The REPL + editor workflow is richest for languages with a capable interactive REPL. The multiplexer itself works with any DAP adapter.

| Language | Debug adapter | REPL |
|---|---|---|
| **Python** | [debugpy](https://github.com/microsoft/debugpy) | IPython ← tested |
| **Ruby** | [debug](https://github.com/ruby/debug) gem | IRB, Pry |
| **Julia** | [DebugAdapter.jl](https://github.com/julia-vscode/DebugAdapter.jl) | Julia REPL |
| **Elixir** | [ElixirLS](https://github.com/elixir-lsp/elixir-ls) | IEx |
| **JavaScript** | [js-debug](https://github.com/microsoft/vscode-js-debug) | Node.js REPL |

Languages with strong DAP support but no meaningful REPL — Go (Delve), Rust (codelldb), C/C++ (lldb-dap) — still benefit from dap-mux for multi-editor sessions and reconnection without restarting.

dap-mux is tested against debugpy. Other adapters should work (DAP is a standard protocol) but are unvalidated.

### Platforms

| Platform | Status |
|---|---|
| **Linux** | Tested |
| **macOS** | Tested |
| **Windows** | Intended; not yet validated |

---

## What this is not

**dap-mux is a router, not a debugger.** It forwards DAP messages between your tools and your debug adapter. It does not execute code, inspect memory, or understand the state of your program. Everything it connects already does those things — dap-mux provides the connectivity, not the capability.

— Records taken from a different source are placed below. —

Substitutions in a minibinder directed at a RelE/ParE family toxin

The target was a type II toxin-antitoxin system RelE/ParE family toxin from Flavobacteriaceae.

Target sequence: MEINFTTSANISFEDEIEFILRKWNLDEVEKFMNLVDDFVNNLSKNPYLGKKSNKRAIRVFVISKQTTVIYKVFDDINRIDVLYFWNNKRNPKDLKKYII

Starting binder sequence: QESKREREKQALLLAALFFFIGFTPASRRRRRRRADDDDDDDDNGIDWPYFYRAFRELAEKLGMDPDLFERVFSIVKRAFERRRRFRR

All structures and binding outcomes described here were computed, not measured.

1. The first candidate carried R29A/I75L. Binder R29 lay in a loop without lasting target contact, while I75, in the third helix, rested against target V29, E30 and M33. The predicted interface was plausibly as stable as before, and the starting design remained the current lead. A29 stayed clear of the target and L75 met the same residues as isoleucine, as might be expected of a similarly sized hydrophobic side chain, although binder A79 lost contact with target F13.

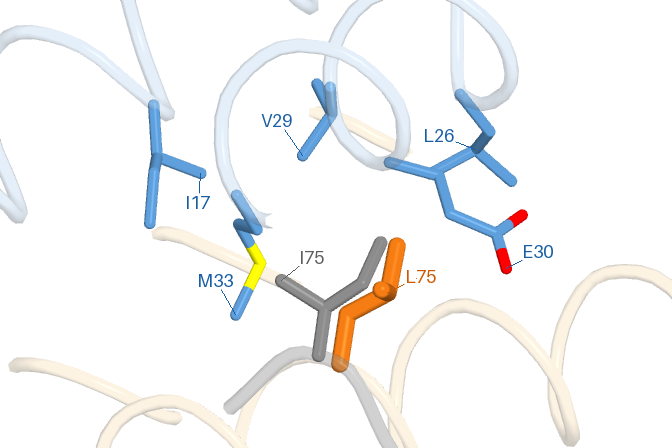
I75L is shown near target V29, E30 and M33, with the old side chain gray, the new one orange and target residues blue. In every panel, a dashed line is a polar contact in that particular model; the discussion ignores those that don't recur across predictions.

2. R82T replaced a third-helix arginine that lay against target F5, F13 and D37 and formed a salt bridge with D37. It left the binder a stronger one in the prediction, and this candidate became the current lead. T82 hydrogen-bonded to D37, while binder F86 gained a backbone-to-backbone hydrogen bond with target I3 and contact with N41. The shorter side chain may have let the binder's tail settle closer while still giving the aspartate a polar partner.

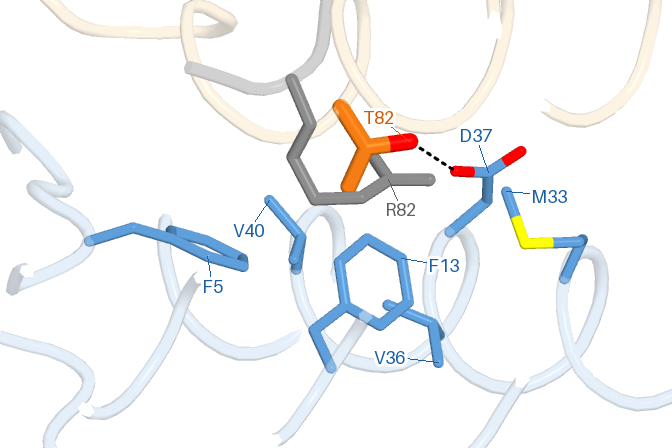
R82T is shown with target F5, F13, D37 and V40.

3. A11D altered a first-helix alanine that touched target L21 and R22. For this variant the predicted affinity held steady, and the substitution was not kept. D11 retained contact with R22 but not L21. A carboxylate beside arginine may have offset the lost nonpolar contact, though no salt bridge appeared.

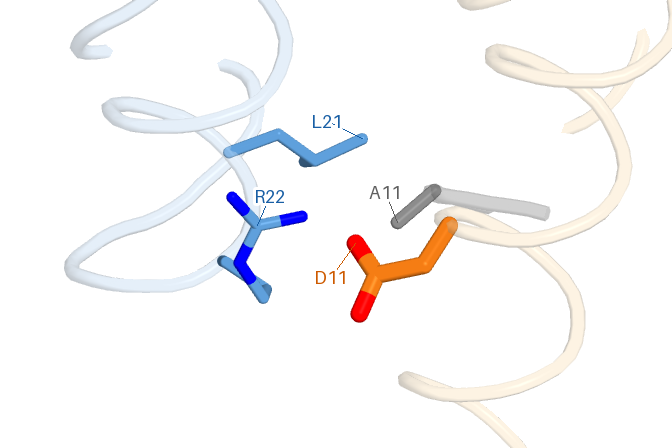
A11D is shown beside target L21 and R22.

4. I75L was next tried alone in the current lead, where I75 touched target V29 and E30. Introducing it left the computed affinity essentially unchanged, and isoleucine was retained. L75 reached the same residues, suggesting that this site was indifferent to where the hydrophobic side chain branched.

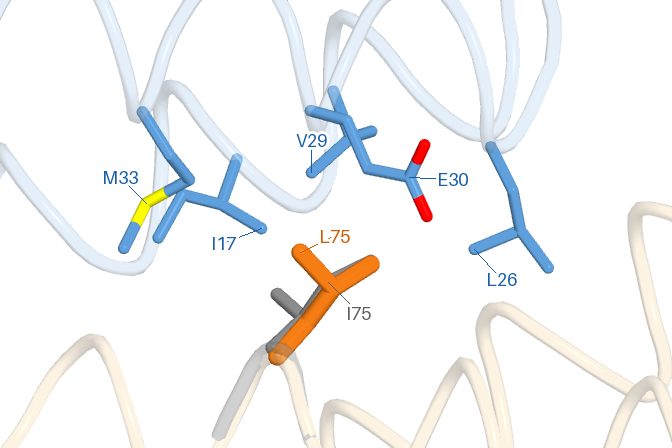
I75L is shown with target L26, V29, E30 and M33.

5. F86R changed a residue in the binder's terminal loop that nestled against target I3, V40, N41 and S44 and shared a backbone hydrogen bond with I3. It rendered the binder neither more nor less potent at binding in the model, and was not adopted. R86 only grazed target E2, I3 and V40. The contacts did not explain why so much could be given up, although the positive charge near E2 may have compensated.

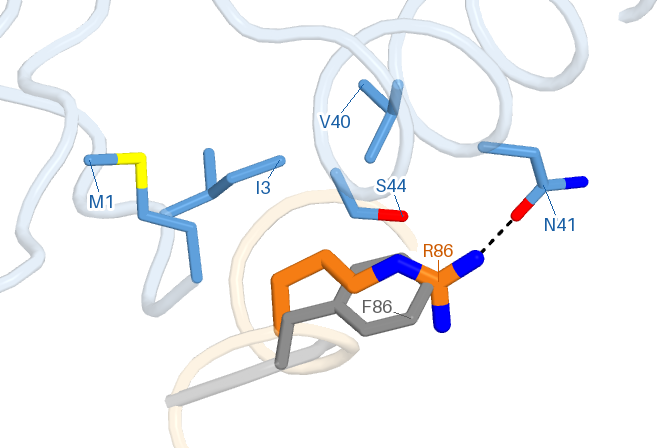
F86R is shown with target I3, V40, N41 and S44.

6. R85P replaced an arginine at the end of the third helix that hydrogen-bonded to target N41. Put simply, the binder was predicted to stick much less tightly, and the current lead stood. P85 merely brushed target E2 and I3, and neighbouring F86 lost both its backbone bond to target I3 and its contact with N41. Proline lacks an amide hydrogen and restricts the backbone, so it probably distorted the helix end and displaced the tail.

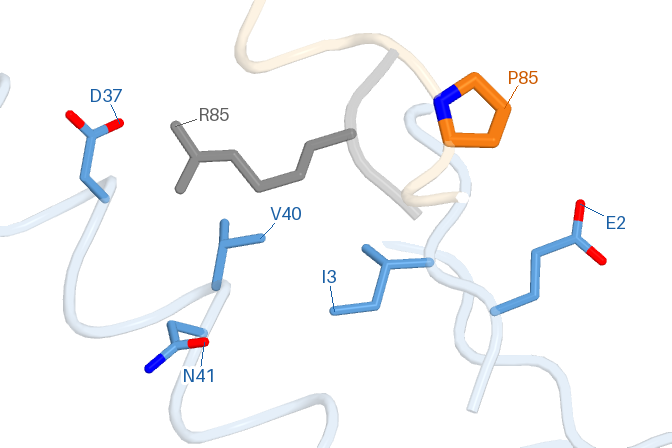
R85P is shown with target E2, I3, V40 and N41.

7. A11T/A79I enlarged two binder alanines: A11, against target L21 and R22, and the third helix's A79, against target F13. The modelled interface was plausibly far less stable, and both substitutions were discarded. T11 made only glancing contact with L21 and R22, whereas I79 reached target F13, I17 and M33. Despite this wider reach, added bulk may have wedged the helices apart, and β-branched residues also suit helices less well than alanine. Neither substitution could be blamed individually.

**It does not add debugging features your adapter doesn't already have.** If your debug adapter doesn't support something, dap-mux won't supply it. The power comes from the tools you bring. dap-mux connects them.

**Terminal-first by design.** There is no GUI and there won't be — and on the command line, the only real interaction is starting it. After that, you're working in your editor and your REPL, not in dap-mux.

**The IPython extension is Python-specific.** The multiplexer works with any language that has a DAP adapter. The bundled REPL integration is built on IPython and is Python-only. Other language REPLs are possible frontends, but they aren't built in.

**dap-mux is one component in a pipeline, not an all-in-one tool.** If you want a self-contained TUI debugger with its own UI, [pudb](https://github.com/inducer/pudb) is excellent and actively maintained. dap-mux is for a different way of working: your editor does one thing well, your REPL does one thing well, your debug adapter does one thing well — dap-mux connects them. Unix has always worked this way.

## Limitations

* **Tested with debugpy only.** Other debug adapters should work but haven't been validated.
* **Windows support is untested.** The code has no known platform-specific dependencies, but it hasn't been validated on Windows yet.
* **No PyPI release yet.** Install from source via `uv tool install git+...`.

---

## License

[MIT](LICENSE.md)

## Contributing

Issues and feedback welcome. The project is young — bug reports and notes on adapters or editors you've tested are especially useful.

See [CONTRIBUTING.md](CONTRIBUTING.md) for how to set up a development environment, what makes a good PR, and what the project will and won't accept. See [CHANGELOG.md](CHANGELOG.md) for what has changed.